[Records from a dataset]
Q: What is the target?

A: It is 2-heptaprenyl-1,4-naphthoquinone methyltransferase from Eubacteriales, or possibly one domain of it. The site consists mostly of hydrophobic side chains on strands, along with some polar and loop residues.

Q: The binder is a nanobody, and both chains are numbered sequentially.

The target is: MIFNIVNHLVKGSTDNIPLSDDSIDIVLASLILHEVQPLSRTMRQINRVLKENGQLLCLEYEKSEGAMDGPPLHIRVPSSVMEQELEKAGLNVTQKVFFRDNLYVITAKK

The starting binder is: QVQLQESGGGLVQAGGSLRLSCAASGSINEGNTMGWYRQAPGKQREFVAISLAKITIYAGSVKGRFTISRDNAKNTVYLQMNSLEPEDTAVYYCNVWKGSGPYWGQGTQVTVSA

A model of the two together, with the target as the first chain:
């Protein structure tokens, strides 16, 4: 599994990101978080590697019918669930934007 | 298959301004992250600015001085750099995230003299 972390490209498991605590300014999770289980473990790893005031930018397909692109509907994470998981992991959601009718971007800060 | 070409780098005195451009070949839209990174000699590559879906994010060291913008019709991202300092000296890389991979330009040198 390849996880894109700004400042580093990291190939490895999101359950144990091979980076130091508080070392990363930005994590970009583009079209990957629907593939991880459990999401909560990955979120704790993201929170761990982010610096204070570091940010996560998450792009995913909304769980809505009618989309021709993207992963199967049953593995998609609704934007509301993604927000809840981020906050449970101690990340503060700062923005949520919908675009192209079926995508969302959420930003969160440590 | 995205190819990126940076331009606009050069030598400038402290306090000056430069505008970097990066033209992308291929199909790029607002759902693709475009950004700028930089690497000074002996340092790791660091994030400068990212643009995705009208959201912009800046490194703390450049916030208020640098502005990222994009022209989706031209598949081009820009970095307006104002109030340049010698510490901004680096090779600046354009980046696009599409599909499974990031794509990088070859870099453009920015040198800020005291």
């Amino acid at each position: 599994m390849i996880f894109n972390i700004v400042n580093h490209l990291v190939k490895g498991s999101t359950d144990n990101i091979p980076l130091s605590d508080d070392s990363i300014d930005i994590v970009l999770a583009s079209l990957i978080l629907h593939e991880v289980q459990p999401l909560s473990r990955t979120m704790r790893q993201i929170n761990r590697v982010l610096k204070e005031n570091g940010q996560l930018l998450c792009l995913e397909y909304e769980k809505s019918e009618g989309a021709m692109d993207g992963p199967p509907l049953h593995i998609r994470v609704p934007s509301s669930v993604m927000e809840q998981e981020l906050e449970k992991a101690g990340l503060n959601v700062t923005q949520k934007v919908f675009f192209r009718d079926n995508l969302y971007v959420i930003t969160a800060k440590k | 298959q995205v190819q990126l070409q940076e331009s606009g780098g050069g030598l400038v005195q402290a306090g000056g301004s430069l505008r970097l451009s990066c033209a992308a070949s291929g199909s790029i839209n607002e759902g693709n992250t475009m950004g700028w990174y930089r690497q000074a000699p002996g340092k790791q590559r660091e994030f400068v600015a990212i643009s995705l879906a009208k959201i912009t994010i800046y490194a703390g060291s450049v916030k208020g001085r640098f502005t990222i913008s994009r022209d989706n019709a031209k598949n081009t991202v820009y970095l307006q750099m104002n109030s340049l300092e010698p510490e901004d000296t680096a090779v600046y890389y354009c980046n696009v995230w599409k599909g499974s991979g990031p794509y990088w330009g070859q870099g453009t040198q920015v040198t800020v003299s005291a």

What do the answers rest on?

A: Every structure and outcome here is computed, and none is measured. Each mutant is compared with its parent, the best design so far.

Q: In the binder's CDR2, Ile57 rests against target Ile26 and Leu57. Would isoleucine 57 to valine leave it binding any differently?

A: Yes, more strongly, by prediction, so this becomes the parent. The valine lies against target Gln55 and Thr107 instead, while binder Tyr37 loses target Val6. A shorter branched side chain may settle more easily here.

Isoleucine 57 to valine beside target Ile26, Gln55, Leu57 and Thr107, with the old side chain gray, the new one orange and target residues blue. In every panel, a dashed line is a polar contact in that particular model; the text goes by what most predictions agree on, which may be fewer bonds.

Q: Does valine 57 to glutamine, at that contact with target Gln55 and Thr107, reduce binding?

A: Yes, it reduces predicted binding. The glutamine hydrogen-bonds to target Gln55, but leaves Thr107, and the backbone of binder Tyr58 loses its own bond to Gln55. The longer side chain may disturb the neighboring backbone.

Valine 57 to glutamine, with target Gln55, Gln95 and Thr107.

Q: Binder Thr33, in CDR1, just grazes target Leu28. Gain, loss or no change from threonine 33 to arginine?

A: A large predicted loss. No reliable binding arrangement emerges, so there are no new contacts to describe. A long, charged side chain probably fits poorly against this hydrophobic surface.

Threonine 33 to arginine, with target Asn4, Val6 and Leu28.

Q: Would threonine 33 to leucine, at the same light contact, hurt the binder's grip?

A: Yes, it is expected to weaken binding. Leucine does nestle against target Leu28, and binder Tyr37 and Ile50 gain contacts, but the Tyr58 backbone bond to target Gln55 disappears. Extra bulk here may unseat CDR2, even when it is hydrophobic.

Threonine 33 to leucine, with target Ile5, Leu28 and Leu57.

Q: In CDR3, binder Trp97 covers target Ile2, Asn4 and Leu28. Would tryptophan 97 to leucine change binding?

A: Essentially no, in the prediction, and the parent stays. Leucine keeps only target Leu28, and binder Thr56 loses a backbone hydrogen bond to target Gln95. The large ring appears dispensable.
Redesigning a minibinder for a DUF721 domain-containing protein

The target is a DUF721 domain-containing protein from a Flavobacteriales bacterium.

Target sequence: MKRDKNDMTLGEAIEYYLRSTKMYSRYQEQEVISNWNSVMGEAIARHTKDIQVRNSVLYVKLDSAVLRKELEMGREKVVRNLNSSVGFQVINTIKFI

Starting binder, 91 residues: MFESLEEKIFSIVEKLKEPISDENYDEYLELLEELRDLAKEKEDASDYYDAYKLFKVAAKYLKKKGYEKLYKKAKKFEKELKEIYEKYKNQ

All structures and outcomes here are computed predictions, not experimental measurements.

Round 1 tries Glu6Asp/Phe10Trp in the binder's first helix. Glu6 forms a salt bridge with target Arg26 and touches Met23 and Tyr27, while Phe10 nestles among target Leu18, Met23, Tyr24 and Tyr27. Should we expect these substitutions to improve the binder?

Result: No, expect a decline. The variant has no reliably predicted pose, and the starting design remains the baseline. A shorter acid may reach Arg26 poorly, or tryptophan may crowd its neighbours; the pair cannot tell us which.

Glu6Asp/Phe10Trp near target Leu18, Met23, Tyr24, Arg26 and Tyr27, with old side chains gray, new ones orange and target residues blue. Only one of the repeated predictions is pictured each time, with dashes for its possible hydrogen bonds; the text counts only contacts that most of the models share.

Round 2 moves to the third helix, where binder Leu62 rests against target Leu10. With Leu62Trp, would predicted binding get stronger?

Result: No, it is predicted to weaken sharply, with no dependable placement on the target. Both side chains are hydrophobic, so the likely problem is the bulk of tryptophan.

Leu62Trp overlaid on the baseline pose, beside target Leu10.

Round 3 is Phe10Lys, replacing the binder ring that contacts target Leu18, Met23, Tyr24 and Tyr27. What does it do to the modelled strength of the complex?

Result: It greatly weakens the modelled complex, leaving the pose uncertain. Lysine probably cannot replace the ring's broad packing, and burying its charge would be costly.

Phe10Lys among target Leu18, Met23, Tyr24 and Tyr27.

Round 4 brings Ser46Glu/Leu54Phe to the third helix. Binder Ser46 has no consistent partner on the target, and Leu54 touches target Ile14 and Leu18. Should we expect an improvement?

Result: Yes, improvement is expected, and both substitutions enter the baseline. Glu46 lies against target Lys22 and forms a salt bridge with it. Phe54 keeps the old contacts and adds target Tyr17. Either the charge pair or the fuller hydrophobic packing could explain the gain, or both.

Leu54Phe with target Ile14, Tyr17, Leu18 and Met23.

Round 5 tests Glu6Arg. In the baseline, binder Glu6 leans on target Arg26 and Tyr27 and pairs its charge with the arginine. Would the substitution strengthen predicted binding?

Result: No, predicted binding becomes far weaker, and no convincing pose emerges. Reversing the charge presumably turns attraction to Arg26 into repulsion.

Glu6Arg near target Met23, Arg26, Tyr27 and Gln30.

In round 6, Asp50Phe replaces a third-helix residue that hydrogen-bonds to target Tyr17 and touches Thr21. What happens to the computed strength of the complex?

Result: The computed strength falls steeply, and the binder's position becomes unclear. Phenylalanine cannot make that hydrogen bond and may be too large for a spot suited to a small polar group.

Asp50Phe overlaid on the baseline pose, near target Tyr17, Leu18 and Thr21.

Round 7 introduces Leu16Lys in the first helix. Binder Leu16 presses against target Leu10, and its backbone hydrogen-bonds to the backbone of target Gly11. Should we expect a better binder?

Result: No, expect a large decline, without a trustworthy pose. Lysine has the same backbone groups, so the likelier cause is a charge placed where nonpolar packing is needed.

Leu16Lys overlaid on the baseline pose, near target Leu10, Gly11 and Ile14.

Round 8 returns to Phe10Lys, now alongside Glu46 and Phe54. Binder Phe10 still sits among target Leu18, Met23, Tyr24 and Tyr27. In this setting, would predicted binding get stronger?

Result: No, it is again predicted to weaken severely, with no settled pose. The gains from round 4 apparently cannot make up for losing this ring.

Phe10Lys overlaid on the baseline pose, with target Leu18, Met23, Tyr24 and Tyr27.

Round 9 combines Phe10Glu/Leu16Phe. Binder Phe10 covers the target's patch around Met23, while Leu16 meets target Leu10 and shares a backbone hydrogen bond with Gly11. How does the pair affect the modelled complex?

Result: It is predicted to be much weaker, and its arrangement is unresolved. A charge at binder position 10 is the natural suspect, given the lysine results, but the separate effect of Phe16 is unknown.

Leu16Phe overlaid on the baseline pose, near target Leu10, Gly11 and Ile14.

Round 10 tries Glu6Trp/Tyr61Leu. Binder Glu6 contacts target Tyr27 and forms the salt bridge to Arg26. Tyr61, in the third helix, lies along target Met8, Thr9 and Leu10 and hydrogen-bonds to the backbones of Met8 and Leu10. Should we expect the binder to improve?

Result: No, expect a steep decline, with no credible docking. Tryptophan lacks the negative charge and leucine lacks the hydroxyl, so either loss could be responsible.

(Exercise requirements)
The expected answer is an exact copy of the lines above, beginning at the line with "The starting binder" and ending at the line with "A model of the", with both ends in.

(Solution to this task)
The starting binder is: QVQLQESGGGLVQAGGSLRLSCAASGSINEGNTMGWYRQAPGKQREFVAISLAKITIYAGSVKGRFTISRDNAKNTVYLQMNSLEPEDTAVYYCNVWKGSGPYWGQGTQVTVSA

A model of the two together, with the target as the first chain:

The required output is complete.